ACTION ITEM: List, from the lines below, each one with "lost" in it.
BEGIN
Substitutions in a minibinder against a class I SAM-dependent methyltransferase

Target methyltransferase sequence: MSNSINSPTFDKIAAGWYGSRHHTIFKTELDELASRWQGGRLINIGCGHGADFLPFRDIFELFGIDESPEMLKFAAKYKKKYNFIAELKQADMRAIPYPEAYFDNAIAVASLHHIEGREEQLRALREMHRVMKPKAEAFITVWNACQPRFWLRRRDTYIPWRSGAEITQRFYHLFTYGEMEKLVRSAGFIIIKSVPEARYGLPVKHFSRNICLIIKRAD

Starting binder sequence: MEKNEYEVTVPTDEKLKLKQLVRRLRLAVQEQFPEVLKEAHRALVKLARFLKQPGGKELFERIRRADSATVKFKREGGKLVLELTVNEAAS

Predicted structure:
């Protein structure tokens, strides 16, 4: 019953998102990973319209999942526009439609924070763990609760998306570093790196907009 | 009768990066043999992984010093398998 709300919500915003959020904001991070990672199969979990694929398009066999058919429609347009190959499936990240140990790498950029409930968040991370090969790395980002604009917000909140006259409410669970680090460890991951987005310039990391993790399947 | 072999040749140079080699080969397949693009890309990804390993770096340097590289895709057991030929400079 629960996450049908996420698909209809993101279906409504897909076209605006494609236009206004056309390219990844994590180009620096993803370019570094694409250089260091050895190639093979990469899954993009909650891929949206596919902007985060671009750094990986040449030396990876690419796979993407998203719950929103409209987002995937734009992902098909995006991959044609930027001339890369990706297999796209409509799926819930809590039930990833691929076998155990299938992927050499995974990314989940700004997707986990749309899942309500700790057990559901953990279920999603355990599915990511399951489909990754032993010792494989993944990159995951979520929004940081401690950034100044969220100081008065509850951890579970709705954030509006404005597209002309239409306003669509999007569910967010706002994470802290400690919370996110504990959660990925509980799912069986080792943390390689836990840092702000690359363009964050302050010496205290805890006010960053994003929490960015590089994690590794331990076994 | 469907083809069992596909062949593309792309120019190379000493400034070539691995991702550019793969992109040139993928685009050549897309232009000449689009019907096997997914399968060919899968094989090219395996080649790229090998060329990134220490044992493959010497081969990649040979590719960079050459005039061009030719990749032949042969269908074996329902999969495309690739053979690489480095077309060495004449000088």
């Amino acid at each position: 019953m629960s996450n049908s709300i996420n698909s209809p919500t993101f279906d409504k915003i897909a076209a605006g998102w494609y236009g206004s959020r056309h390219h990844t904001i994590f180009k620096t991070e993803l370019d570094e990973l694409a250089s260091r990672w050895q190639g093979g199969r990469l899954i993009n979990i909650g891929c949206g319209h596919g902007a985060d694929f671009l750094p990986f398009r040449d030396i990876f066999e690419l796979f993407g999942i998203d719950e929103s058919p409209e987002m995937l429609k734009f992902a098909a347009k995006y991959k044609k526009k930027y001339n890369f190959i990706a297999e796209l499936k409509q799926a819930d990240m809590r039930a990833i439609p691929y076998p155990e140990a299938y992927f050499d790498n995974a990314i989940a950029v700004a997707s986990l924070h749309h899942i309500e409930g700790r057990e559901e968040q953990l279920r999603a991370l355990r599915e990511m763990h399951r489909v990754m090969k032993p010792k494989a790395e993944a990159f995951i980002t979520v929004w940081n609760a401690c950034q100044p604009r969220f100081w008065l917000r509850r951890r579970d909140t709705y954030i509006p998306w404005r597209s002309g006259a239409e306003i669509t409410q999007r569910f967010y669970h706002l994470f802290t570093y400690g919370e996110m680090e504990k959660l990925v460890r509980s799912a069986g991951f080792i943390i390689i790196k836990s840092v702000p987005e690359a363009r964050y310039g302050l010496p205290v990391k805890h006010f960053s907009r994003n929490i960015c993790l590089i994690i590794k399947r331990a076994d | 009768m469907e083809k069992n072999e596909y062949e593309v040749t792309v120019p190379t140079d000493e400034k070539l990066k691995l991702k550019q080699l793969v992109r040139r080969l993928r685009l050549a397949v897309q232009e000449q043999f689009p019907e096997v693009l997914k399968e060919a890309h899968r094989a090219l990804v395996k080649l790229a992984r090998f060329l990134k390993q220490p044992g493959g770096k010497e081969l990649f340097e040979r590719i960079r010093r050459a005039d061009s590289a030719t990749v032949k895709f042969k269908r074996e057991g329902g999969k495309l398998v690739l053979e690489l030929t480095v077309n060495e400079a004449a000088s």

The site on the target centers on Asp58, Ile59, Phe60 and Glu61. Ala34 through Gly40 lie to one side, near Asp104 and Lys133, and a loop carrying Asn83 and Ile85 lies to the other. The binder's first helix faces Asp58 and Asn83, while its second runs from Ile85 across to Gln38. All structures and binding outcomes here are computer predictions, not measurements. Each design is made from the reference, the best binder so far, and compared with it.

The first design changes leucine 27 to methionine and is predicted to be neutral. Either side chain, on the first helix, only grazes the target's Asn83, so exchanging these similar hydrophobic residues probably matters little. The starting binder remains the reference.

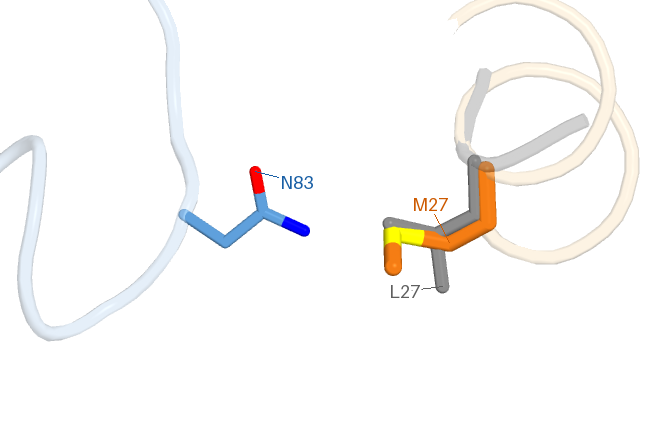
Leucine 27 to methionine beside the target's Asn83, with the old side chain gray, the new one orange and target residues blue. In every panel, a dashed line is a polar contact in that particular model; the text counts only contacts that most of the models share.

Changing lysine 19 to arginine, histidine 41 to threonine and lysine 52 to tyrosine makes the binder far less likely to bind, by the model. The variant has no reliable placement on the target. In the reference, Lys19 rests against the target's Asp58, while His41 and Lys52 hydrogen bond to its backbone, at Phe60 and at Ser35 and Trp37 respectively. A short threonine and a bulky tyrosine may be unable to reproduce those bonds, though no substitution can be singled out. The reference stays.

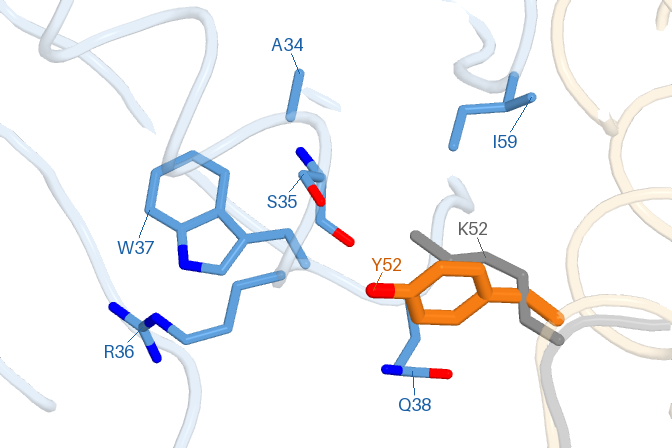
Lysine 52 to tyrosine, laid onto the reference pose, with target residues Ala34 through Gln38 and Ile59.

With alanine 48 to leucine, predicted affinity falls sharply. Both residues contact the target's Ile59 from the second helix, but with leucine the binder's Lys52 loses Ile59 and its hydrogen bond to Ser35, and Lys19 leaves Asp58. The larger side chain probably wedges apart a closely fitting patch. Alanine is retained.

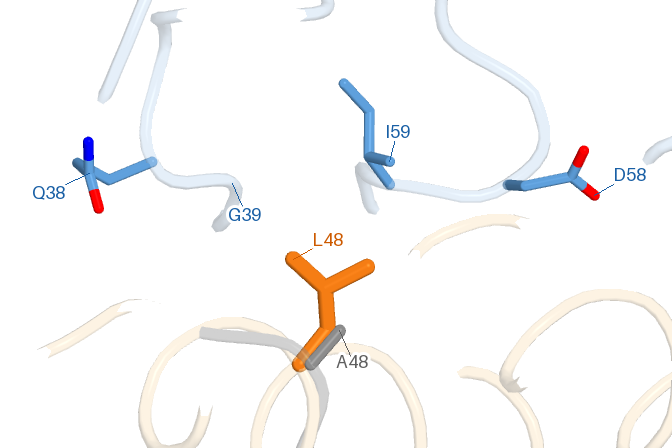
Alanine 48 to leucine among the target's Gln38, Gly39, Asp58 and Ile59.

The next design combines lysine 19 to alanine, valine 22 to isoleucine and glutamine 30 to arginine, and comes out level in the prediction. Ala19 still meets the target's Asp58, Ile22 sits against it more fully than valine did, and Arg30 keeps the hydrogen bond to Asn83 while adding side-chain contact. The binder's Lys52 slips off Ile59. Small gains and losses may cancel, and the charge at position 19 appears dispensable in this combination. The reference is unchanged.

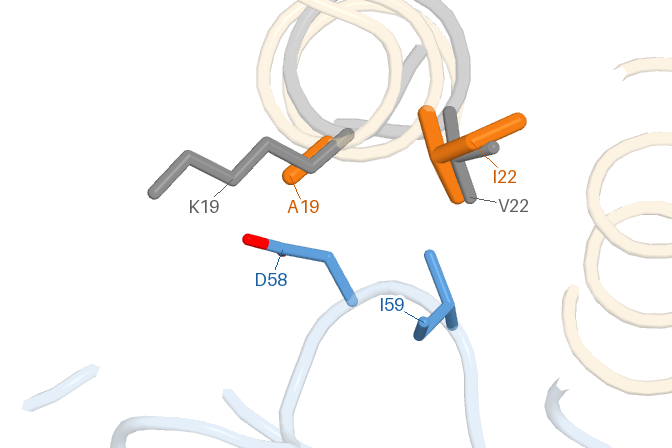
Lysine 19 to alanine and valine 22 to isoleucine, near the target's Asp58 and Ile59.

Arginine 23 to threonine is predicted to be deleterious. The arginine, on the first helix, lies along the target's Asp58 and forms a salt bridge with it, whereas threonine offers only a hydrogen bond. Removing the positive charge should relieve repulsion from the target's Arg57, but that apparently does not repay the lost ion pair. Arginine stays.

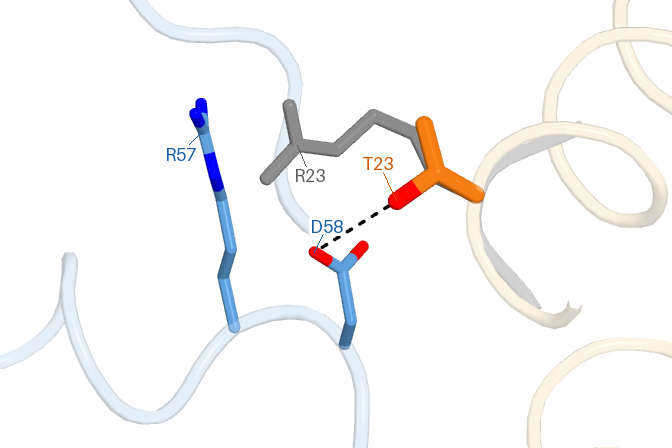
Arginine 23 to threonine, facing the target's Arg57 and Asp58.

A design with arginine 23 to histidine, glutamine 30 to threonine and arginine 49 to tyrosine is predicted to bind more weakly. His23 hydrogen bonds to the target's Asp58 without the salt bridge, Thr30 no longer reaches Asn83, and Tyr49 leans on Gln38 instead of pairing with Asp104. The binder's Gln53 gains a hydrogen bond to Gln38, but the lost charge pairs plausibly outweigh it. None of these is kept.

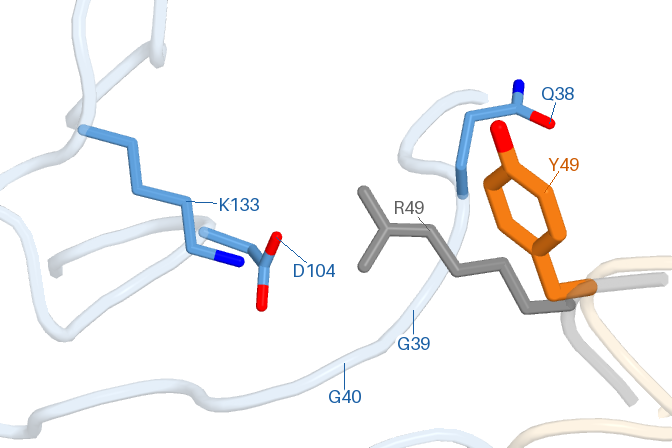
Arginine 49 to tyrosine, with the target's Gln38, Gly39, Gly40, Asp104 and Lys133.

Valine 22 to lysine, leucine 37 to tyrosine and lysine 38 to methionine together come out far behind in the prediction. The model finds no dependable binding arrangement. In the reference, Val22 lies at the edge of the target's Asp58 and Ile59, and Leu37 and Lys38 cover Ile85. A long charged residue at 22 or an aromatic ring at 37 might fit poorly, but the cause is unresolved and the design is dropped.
END
RESPONSE TO THE EXERCISE:
Arginine 23 to threonine is predicted to be deleterious. The arginine, on the first helix, lies along the target's Asp58 and forms a salt bridge with it, whereas threonine offers only a hydrogen bond. Removing the positive charge should relieve repulsion from the target's Arg57, but that apparently does not repay the lost ion pair. Arginine stays.
A design with arginine 23 to histidine, glutamine 30 to threonine and arginine 49 to tyrosine is predicted to bind more weakly. His23 hydrogen bonds to the target's Asp58 without the salt bridge, Thr30 no longer reaches Asn83, and Tyr49 leans on Gln38 instead of pairing with Asp104. The binder's Gln53 gains a hydrogen bond to Gln38, but the lost charge pairs plausibly outweigh it. None of these is kept.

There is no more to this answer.